I'm solving a task in coursera and get stuck with sorting in sparse matrix.
The problem is: i make a support vector classification (sklearn.svm.SVC
)
clf = SVC(C=1, kernel='linear', random_state=241)
clf.fit(X, y)
and as a result got a matrix clf.coef_
of [index_id; weight]
.
Now i need to extract top N weight and their indices, but weights
sorting with clf.coef_.argsort()
does not lead to simultaneous index_id
sorting.
How can i sort this matrix not breaking [index_id; weight]
link?
Since by calling argsort
you get the sorted indices instead of the sorted array, you can use the result of argsort
directly as feature indices.
So if you have an array [1.5, 2.5, 0.5]
, the result of argsort
is [2, 0, 1]
, representing that element at index 2 is the lowest element, index 0 is the second lowest, and index 1 is the highest.

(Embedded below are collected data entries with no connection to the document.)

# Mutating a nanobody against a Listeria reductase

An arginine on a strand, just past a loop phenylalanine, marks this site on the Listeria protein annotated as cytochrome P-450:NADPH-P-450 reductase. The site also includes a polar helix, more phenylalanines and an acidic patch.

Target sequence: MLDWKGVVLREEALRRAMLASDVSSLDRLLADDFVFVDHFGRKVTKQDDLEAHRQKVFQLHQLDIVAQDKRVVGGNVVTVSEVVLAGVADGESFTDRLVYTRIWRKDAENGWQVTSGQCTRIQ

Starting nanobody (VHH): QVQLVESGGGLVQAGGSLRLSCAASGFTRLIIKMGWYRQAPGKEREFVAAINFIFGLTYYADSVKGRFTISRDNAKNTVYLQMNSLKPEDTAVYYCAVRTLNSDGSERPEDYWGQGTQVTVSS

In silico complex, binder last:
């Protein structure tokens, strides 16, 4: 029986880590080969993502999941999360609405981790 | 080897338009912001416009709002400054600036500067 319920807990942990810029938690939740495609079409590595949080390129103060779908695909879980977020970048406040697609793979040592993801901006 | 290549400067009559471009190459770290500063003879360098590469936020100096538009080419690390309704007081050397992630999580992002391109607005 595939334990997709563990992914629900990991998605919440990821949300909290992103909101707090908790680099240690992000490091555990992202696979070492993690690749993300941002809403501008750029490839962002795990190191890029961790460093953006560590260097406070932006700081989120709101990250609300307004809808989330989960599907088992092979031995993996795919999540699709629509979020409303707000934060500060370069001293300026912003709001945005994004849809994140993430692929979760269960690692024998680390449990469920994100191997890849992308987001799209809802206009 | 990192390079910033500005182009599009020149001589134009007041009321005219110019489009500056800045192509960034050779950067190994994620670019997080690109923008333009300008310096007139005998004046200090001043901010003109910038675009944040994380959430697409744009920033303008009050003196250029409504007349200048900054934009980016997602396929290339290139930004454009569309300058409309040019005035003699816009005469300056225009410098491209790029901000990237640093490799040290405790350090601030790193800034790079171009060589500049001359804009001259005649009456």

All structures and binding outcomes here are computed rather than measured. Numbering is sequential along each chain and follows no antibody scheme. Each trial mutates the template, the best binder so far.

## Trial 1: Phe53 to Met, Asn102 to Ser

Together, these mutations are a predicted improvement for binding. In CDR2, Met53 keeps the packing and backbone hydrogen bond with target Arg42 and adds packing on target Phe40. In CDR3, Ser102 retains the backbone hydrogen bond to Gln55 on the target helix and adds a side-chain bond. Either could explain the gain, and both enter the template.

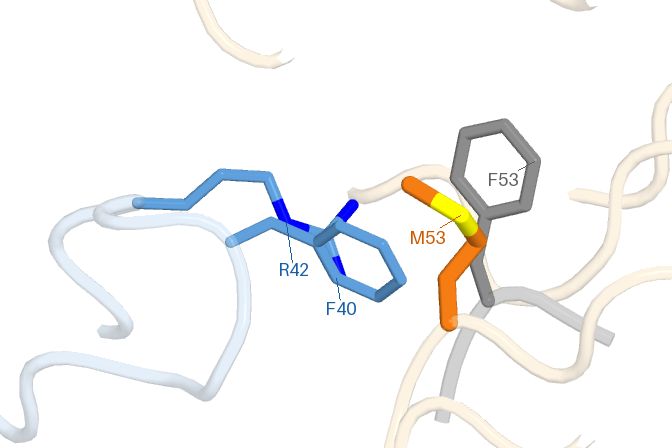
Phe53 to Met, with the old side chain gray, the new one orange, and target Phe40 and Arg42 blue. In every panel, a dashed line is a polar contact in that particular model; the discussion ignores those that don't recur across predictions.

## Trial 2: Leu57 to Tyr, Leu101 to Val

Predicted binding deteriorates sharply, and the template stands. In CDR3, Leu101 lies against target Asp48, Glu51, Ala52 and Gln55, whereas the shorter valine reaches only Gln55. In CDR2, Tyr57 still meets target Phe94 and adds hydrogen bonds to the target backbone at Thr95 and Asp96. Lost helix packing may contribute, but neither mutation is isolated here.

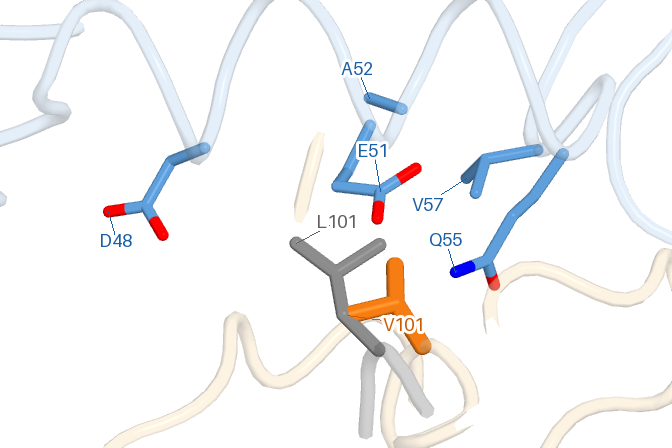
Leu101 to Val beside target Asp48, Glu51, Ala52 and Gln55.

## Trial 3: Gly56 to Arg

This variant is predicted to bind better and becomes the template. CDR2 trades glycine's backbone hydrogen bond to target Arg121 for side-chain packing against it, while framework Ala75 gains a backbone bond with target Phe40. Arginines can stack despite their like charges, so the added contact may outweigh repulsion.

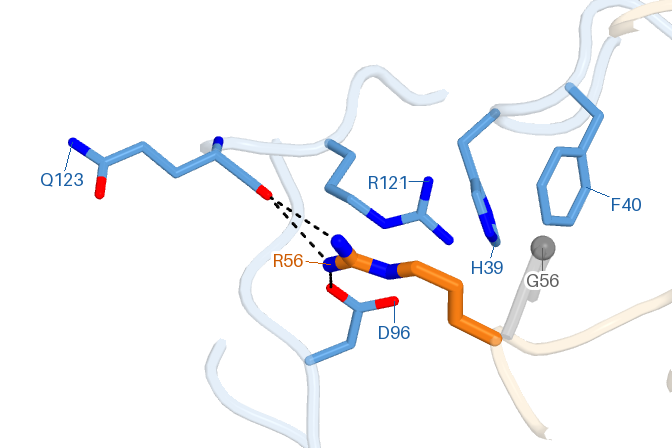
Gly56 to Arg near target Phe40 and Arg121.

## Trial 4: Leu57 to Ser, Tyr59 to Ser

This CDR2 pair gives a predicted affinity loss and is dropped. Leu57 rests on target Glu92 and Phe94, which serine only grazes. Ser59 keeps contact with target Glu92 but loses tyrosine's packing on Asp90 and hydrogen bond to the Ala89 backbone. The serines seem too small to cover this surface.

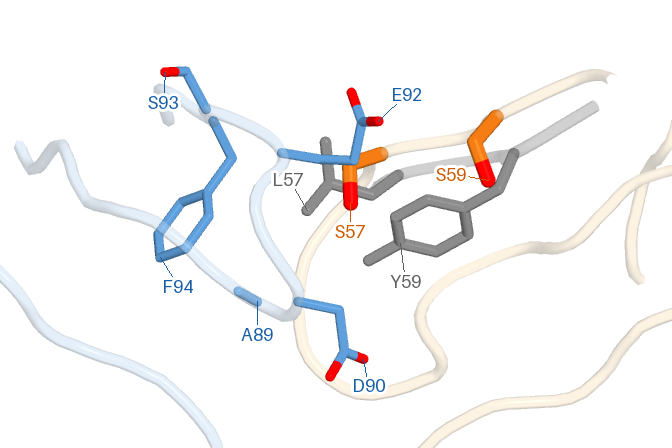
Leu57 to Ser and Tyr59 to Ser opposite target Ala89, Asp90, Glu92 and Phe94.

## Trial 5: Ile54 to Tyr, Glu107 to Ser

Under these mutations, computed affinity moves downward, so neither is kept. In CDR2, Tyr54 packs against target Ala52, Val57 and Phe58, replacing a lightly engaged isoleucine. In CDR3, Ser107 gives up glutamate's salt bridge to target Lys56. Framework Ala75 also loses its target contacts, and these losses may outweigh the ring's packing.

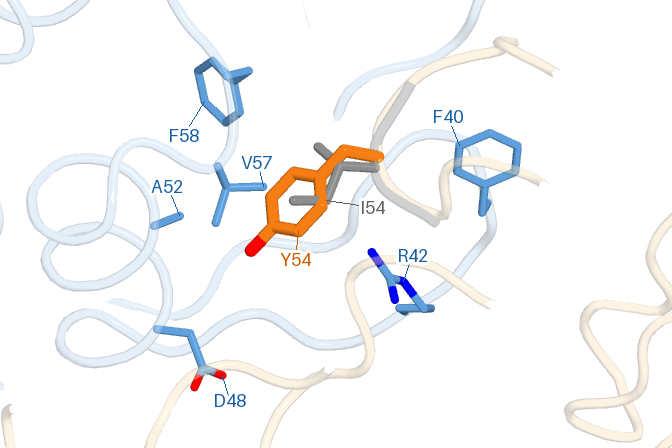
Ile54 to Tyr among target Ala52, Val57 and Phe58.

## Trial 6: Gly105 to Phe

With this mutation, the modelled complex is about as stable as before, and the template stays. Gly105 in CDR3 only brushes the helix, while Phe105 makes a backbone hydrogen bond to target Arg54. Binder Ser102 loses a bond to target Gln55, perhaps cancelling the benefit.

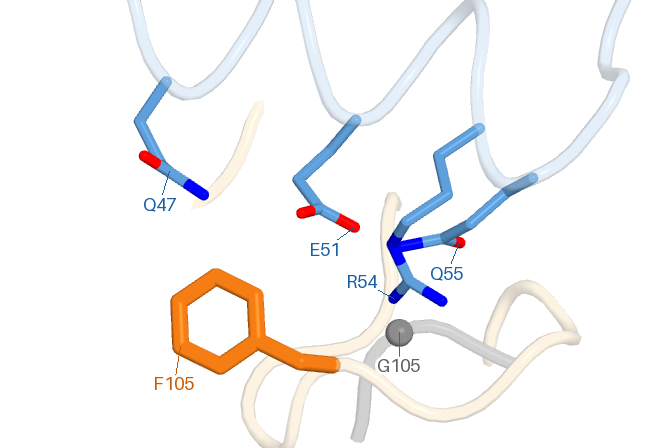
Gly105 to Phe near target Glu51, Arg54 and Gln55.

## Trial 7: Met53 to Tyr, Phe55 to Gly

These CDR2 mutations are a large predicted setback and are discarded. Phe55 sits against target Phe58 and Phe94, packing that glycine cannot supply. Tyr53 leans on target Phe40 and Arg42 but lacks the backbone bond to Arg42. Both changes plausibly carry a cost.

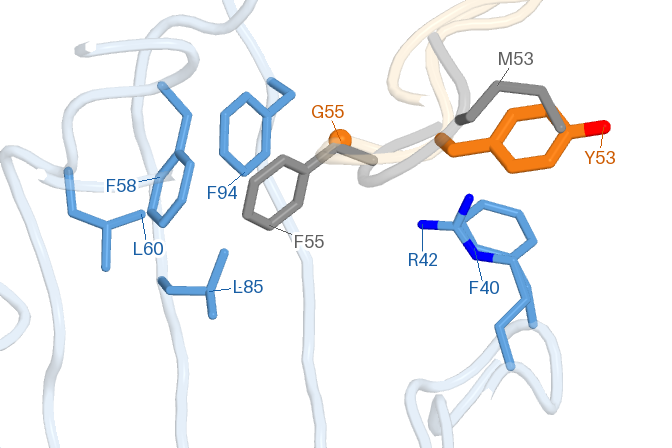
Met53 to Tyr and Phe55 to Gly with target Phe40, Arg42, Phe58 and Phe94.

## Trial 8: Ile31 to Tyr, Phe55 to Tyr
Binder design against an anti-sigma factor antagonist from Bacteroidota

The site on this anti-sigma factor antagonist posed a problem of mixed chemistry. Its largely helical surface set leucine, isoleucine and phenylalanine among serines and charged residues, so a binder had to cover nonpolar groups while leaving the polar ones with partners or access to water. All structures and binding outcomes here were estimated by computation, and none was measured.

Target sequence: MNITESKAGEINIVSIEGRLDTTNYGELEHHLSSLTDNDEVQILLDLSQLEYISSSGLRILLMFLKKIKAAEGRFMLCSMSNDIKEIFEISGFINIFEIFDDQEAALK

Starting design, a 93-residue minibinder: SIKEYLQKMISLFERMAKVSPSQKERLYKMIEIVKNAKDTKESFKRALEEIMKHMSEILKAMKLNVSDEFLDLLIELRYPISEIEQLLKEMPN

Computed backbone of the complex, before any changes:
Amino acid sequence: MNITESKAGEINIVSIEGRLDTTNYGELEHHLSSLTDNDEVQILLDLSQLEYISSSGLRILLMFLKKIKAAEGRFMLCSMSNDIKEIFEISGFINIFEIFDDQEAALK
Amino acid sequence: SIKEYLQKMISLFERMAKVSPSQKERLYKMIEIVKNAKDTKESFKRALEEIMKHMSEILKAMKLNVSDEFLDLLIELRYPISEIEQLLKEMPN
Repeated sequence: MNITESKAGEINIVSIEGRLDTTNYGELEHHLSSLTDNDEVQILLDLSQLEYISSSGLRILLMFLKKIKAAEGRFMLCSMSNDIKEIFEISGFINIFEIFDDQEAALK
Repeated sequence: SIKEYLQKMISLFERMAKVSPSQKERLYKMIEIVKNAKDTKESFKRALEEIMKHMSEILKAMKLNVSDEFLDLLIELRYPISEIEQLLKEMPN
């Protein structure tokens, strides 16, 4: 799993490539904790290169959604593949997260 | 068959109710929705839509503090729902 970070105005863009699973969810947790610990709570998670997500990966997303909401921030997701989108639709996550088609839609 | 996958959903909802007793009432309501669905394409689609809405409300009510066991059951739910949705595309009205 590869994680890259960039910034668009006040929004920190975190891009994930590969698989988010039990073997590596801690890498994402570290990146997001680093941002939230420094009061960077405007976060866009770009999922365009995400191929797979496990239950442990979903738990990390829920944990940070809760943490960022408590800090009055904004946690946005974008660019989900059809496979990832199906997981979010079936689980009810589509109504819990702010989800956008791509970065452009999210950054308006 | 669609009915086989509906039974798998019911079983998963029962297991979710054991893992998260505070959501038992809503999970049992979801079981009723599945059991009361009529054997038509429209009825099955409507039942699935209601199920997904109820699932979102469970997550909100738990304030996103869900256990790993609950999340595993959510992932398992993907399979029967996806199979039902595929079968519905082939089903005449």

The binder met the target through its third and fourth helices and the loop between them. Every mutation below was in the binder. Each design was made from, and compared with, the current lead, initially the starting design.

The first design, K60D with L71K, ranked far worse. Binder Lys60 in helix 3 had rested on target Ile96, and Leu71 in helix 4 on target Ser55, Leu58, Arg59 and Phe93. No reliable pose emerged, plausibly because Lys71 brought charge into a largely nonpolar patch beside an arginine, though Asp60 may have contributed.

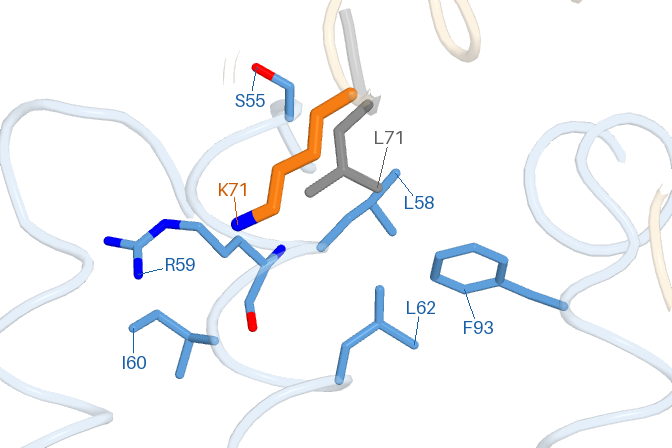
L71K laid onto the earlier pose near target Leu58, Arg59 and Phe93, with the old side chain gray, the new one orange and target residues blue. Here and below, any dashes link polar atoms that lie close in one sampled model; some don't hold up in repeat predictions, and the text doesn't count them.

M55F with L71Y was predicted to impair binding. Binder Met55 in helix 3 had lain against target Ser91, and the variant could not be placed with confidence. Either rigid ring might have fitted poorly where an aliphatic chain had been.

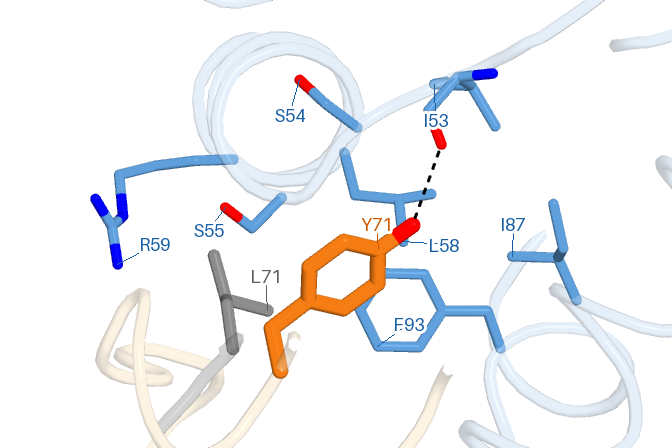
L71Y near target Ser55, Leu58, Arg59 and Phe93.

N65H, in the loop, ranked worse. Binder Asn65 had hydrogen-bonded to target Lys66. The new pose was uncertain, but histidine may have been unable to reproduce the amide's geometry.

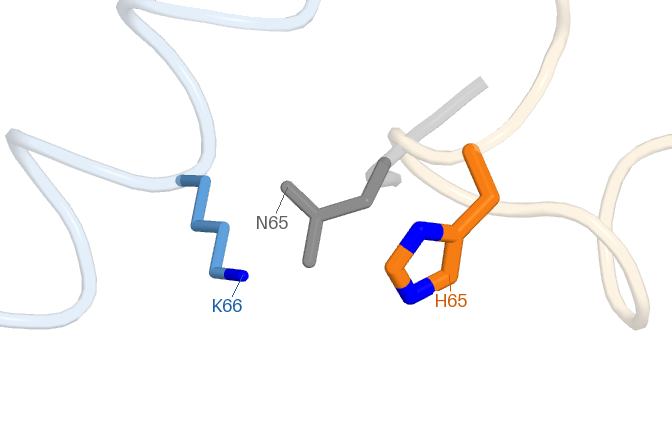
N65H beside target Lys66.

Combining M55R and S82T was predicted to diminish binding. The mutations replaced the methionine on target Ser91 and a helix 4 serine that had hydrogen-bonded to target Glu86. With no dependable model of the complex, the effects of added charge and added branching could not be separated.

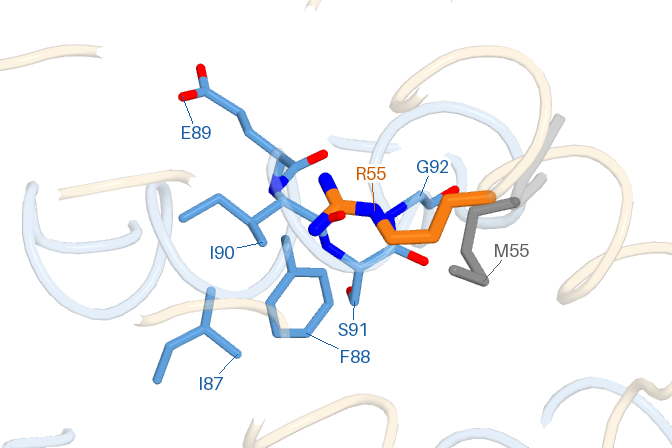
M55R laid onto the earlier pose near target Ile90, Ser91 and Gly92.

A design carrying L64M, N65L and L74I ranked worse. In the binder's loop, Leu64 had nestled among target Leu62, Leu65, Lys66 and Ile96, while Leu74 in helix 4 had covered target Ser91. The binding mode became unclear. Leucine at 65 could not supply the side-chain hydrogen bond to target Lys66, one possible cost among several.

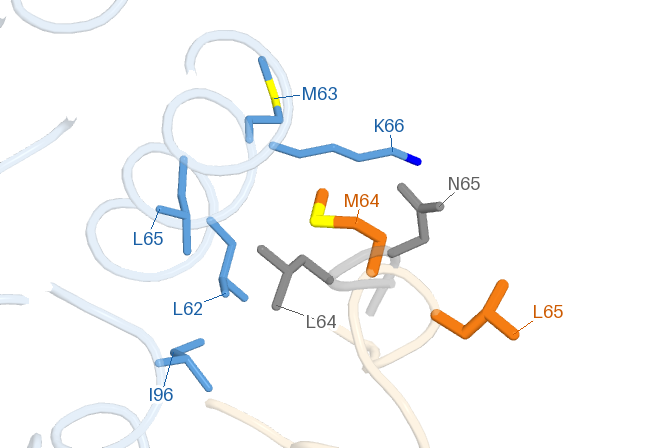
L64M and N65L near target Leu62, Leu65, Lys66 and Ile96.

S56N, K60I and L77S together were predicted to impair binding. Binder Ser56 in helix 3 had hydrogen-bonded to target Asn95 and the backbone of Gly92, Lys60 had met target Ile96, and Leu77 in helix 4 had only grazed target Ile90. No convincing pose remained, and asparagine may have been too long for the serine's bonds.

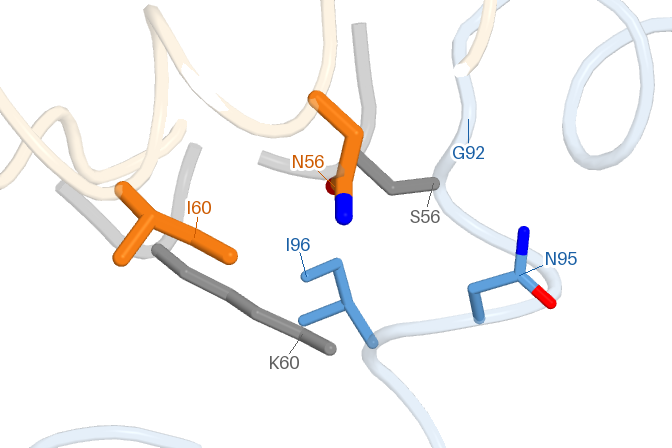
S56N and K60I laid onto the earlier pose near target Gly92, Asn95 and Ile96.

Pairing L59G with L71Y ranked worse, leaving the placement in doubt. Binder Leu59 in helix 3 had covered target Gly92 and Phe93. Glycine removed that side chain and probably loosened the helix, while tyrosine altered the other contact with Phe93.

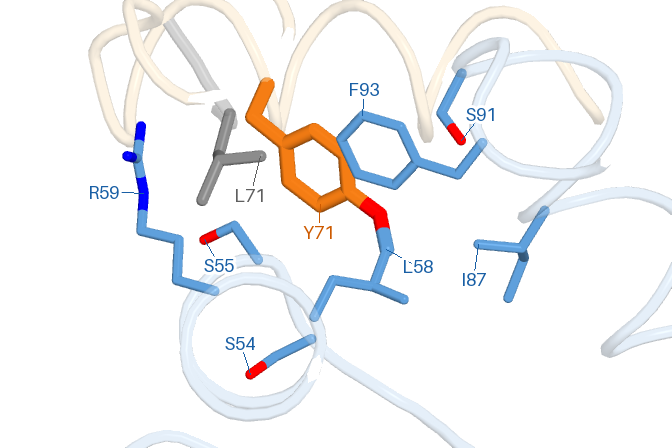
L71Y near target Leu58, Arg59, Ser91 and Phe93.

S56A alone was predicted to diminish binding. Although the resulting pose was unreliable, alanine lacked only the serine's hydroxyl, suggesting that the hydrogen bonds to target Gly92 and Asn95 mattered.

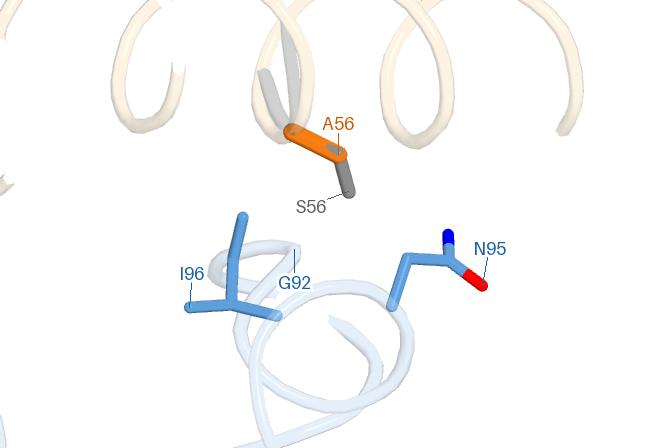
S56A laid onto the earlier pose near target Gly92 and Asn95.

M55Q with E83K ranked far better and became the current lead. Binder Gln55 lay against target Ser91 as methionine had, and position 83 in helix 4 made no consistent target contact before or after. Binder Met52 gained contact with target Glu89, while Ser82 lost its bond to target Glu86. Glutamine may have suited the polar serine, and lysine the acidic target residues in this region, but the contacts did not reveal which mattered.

So if you want to extract top-2, you take the last two entries of the array returned by argsort
and reversed it as the feature indices, in this case [1, 0]
This is what I usually do to extract top-N weights from linear SVM:
coefs = clf.coef_
if len(set(labels)) == 2:
coefs = np.array([coefs[0, :], (1-coefs)[0, :]])
for cls, coef in zip(sorted(set(labels)), coefs):
top_k = reversed(np.argsort(coef)[-k:])
keywords = [mapping[idx] for idx in top_k]
print('%s: %s' % (cls, keywords))
Where labels
is the set of classes, and mapping
is the feature index to feature name (usually words) mapping.